On the border of the estate was the old forest. It consisted of mixed stands of trees, mostly pine and oak. A few were many centuries old; the others were younger. The man was always aware of the forest. It was a dream, a sick passion. It was a racial obsession, thick in his blood. Most of the time, he kept his eyes conscientiously averted from it, so that he might avoid acknowledging it. He angled his head, intent upon other objects.
Sometimes, in weaker moments, he permitted himself to view the skyline. His eyes lingered on the spaces between the trees, exciting a rush of awful heat. He examined their edges, intricate and jagged, and his heart throbbed dangerously. He did not, however, trust himself to view the trees themselves.
The scents of the forest, loamy and quivering, were still more difficult to avoid. On warm or windy days, they thudded against his brainstem. Sometimes, he pinched his nostrils to suppress the idea of it; at other times, he used handkerchiefs imbued with alternate scents: his own fluids, perhaps, or those of his proper mistresses.
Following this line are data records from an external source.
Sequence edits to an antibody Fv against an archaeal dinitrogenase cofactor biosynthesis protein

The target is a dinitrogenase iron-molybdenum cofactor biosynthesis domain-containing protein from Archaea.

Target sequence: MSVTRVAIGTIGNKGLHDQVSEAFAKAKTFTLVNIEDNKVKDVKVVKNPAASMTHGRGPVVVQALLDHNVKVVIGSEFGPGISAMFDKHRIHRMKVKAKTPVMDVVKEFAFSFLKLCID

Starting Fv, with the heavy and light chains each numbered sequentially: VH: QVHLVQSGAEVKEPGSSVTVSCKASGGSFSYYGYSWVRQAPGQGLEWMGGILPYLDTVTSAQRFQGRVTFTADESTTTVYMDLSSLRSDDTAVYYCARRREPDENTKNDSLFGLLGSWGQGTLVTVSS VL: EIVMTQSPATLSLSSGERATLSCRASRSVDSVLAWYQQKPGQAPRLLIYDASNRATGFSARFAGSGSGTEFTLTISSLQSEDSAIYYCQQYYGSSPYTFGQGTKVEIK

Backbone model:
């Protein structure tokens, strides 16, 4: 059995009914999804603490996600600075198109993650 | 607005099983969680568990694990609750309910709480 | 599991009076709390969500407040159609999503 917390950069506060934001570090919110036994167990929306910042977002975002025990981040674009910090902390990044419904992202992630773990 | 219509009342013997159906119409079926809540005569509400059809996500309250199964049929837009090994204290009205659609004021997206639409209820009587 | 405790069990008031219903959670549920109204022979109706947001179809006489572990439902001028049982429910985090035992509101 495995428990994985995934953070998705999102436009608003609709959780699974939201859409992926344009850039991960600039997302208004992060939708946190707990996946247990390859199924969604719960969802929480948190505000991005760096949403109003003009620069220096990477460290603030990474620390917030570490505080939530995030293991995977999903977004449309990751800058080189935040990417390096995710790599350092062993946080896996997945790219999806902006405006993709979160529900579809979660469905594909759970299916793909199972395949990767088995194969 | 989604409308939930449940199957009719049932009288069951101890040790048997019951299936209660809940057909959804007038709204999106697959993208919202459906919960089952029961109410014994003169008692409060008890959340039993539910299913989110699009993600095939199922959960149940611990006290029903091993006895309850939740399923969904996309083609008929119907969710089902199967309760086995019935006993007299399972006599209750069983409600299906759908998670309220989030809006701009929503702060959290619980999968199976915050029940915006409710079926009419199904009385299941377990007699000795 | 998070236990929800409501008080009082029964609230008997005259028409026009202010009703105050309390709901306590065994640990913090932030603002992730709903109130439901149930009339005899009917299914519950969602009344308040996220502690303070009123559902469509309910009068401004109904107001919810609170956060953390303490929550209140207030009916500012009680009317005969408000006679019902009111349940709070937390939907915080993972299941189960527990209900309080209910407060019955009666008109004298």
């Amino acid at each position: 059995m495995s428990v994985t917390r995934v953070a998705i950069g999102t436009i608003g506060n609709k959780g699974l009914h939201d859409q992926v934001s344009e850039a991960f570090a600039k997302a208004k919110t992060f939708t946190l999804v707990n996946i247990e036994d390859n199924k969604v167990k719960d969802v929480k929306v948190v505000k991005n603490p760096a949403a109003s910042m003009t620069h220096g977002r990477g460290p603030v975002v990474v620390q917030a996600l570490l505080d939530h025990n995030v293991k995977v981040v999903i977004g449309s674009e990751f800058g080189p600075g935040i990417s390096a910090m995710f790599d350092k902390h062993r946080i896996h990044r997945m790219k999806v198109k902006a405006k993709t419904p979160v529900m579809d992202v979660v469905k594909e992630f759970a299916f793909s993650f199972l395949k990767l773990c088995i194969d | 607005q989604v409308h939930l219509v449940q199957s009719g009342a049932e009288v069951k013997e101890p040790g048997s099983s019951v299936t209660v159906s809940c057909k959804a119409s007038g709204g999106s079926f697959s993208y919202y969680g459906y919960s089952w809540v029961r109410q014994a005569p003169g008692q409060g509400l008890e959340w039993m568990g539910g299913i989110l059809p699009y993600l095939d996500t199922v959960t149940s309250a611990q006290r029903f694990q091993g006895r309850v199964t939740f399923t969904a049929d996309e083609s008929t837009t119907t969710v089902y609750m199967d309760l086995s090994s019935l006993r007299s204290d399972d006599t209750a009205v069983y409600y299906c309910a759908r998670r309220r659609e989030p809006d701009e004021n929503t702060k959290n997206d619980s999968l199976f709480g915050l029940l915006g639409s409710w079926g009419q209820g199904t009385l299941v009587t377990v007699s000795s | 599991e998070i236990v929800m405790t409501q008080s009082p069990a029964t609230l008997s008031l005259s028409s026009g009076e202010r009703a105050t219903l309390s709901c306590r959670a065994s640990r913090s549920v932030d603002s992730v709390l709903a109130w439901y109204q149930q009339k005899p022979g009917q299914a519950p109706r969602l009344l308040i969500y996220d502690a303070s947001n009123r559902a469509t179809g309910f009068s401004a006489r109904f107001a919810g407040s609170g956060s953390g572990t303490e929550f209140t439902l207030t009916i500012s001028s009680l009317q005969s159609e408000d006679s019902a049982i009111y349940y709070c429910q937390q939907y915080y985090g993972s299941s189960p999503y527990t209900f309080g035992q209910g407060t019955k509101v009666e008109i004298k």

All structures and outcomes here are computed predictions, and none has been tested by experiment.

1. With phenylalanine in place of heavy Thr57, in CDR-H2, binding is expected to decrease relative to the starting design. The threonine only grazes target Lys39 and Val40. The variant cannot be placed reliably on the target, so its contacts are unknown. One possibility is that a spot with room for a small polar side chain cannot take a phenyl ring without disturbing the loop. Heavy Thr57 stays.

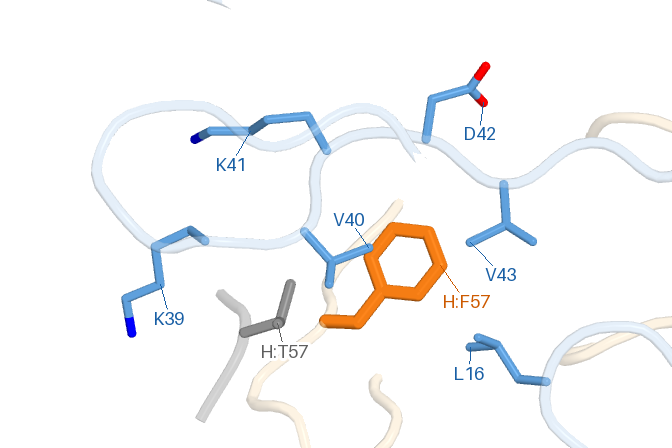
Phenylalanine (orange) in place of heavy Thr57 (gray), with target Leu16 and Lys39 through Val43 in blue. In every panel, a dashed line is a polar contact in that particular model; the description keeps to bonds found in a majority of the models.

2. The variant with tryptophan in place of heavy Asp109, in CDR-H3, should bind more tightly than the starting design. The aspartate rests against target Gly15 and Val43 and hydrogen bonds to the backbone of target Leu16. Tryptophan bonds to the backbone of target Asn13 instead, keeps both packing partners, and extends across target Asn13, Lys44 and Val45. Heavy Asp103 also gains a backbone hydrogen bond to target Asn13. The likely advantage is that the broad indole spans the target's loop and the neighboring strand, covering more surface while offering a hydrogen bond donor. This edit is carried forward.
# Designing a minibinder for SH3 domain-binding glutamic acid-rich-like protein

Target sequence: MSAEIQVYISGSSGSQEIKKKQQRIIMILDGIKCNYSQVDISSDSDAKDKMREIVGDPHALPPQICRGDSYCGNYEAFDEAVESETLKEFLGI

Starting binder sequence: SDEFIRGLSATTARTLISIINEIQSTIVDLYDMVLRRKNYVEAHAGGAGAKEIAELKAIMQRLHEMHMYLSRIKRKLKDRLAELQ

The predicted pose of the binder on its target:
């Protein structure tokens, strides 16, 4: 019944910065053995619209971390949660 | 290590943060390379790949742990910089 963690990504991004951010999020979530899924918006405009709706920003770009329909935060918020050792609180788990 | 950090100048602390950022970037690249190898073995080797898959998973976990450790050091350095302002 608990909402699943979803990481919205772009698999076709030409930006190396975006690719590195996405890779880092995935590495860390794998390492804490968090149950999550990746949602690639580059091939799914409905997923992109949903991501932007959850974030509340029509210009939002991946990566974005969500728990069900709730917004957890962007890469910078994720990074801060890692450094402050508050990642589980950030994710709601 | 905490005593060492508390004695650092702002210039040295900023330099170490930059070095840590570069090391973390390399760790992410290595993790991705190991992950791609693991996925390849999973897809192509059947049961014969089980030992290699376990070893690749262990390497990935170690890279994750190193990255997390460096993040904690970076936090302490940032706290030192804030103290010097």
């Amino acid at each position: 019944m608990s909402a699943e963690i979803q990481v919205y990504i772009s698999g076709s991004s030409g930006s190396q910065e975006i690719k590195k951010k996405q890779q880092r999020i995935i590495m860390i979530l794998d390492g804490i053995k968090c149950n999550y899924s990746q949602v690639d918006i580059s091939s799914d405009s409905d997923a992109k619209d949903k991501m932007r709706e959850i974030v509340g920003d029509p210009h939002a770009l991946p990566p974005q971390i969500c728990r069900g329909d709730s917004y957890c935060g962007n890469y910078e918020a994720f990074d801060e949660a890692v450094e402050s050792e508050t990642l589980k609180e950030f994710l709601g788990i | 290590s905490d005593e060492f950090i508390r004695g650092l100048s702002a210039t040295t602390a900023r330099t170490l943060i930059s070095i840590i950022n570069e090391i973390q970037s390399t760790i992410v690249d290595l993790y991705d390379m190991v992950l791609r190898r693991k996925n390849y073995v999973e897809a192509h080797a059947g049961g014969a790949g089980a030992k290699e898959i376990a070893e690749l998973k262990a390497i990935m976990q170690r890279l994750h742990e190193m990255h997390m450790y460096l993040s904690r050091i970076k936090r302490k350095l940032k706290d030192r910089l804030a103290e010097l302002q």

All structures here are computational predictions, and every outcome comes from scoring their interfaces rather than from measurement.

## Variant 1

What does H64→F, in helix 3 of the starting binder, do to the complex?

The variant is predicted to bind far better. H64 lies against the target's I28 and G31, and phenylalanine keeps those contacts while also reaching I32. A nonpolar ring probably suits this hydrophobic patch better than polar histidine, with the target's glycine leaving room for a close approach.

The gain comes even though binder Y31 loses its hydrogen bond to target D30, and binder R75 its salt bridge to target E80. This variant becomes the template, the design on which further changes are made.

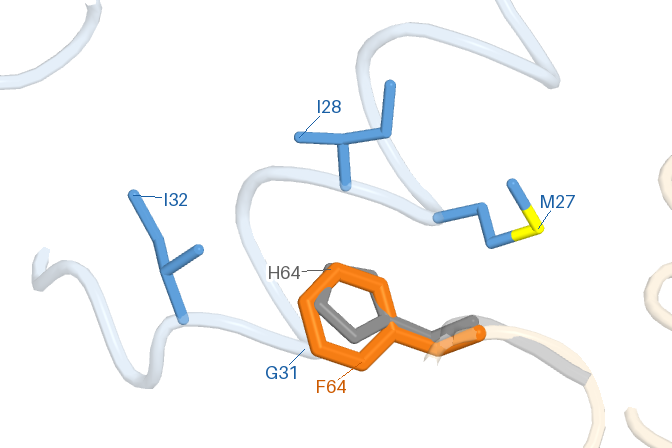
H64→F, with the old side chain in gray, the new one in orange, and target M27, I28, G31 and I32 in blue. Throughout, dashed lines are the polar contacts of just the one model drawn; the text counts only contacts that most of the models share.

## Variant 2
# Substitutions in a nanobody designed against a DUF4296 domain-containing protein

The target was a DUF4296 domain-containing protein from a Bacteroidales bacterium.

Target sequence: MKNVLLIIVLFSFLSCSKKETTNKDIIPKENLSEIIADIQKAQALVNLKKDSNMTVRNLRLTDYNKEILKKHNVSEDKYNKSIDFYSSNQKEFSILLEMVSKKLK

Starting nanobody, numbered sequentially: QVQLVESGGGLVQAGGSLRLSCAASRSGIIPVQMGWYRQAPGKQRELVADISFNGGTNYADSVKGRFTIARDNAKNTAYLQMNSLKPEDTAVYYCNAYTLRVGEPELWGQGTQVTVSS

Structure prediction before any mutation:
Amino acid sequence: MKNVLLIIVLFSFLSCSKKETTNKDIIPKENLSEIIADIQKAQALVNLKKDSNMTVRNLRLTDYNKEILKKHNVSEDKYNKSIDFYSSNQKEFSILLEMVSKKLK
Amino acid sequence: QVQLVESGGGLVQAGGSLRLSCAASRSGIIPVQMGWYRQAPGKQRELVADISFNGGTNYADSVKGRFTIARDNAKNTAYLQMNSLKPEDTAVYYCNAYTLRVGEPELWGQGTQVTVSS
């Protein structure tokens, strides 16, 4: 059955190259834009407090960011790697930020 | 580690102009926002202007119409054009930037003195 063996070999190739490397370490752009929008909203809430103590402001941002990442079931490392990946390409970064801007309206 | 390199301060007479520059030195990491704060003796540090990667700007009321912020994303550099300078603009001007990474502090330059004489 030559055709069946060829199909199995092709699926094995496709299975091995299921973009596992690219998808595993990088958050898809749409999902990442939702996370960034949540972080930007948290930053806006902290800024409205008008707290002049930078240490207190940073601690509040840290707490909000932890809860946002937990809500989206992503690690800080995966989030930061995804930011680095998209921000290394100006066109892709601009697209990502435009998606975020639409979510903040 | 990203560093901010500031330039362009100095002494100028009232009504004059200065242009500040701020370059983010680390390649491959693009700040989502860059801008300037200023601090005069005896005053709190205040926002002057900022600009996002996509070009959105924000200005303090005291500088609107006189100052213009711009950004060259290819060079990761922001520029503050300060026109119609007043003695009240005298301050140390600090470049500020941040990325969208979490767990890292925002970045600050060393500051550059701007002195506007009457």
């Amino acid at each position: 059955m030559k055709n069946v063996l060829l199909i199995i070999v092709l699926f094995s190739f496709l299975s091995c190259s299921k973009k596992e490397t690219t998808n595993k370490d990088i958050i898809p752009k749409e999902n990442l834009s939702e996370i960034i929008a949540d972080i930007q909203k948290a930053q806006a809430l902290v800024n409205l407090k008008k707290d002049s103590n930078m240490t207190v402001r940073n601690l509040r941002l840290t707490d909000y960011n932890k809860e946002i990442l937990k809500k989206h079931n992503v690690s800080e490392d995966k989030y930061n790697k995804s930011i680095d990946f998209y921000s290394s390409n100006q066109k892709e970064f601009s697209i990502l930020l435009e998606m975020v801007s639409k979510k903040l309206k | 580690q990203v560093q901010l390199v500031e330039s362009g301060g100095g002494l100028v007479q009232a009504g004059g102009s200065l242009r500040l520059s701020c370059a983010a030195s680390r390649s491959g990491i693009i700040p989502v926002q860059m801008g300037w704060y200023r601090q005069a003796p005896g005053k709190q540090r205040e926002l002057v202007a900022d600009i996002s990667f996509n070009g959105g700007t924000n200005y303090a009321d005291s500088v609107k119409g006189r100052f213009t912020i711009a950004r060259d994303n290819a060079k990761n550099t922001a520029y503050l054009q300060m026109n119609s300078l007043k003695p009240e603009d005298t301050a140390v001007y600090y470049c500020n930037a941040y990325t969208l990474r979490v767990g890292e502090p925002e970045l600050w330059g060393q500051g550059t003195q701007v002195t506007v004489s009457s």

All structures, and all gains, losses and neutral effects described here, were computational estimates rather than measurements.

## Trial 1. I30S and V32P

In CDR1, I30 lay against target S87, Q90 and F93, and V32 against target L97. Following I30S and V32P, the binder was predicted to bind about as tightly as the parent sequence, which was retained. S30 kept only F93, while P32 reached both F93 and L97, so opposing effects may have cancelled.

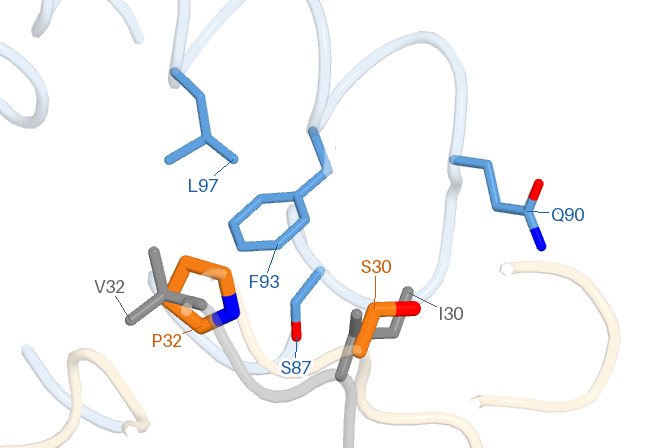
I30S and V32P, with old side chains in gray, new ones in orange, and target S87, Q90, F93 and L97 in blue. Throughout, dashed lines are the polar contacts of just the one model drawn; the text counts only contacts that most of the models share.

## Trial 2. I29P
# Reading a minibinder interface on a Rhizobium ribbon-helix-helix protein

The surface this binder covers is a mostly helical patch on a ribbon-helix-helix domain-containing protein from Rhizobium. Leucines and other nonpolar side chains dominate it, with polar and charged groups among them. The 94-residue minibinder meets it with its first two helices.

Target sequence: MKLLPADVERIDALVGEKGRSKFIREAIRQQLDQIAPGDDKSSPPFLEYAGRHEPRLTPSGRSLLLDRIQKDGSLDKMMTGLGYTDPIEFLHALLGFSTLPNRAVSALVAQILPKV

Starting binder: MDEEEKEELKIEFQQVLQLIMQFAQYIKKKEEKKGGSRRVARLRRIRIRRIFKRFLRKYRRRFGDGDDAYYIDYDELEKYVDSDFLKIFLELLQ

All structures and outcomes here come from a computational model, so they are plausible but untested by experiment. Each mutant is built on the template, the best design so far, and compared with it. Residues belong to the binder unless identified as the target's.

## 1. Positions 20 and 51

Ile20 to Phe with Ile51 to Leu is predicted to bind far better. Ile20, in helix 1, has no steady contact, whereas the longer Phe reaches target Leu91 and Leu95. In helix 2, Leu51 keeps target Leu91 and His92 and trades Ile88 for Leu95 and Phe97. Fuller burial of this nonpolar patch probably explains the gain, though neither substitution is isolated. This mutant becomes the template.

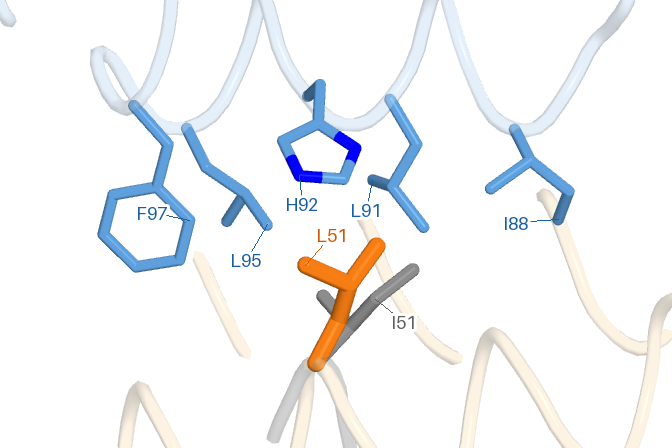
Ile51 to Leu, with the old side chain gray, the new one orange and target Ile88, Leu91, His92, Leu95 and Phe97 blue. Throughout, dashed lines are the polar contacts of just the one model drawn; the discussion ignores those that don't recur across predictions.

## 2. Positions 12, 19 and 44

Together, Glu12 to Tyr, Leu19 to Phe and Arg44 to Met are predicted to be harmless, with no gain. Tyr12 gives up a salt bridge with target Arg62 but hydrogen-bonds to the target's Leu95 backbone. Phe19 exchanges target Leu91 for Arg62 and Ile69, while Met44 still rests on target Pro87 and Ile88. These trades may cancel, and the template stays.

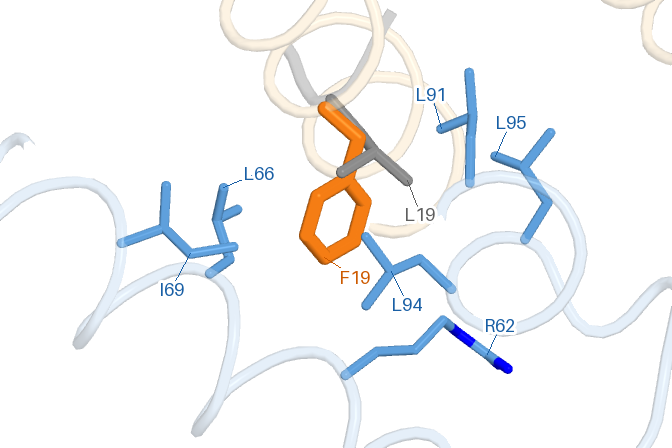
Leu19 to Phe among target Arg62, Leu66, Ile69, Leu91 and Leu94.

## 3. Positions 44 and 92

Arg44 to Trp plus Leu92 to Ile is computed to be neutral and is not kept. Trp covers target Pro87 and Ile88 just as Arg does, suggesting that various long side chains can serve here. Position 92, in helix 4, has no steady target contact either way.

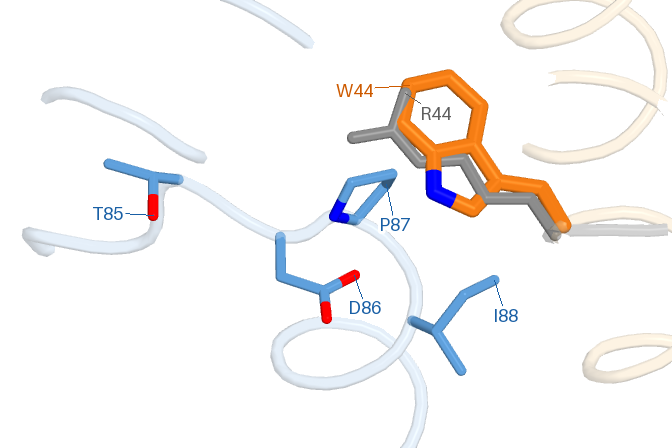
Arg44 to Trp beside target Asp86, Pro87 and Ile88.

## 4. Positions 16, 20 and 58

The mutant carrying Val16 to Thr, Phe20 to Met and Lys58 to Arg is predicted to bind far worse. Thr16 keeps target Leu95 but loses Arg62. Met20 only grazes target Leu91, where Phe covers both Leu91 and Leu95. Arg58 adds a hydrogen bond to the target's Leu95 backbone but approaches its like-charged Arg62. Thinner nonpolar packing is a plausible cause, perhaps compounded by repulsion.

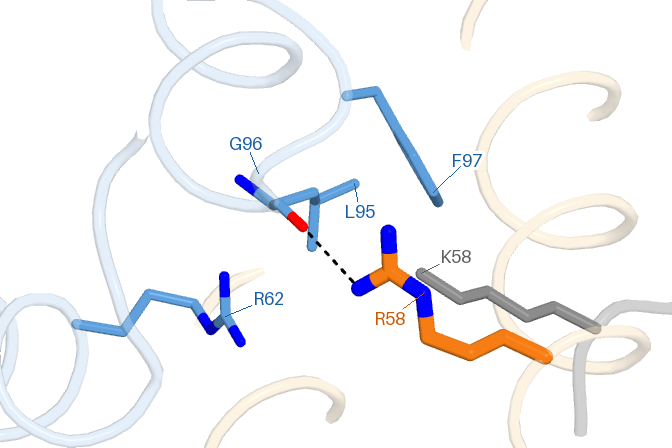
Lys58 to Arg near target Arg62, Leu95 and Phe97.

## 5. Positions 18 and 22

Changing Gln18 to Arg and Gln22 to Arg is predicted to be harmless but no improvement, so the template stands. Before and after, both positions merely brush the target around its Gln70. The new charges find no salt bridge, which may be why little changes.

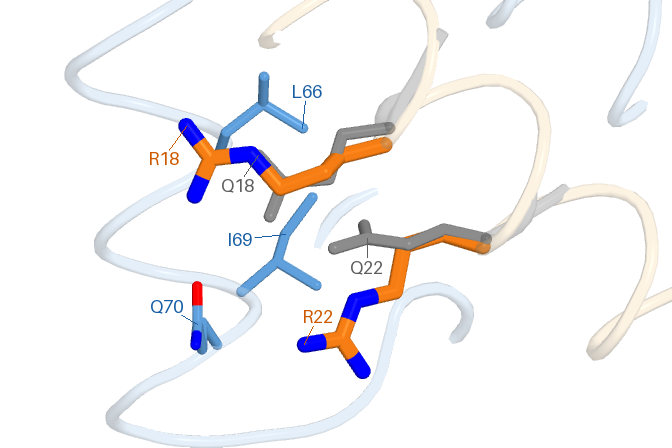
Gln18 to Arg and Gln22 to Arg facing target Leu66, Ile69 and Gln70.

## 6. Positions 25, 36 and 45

When he slept, there were additional reminders. In his bed, he experienced racial dreams, which contained the memories of his ancestors. They were intense and vivid, like personal recollection. He dreamed of the estate as it had consisted in the beginning: untilled plain, bordered with a few adventitious saplings. Each generation, the gentlemen of his family had further subdued it. They had planted crops and initiated new construction projects. At the same time, they had wooed the trees at the edge of the property. Tenderly, they had loved them. They had sculpted their interiors into receptive wombs, which had generated misshapen seeds, consisting of half-human fetuses. These had matured to additional saplings; in a few generations more, they had become thickets. These, fusing, had created an entire forest, which eventually enclosed the property.
In those trees were preserved the faces of his ancestors. The same racial pride suffused them, and their trunks and branches contained the same blood. They were ancient memorials, more permanent than statues. They were living towers, more exquisite than goddesses. However much these trees might disturb the man, he could not cut them down and he could not order their transplantation. Could any man obliterate his own history? Could any man desecrate the pillars of the earth?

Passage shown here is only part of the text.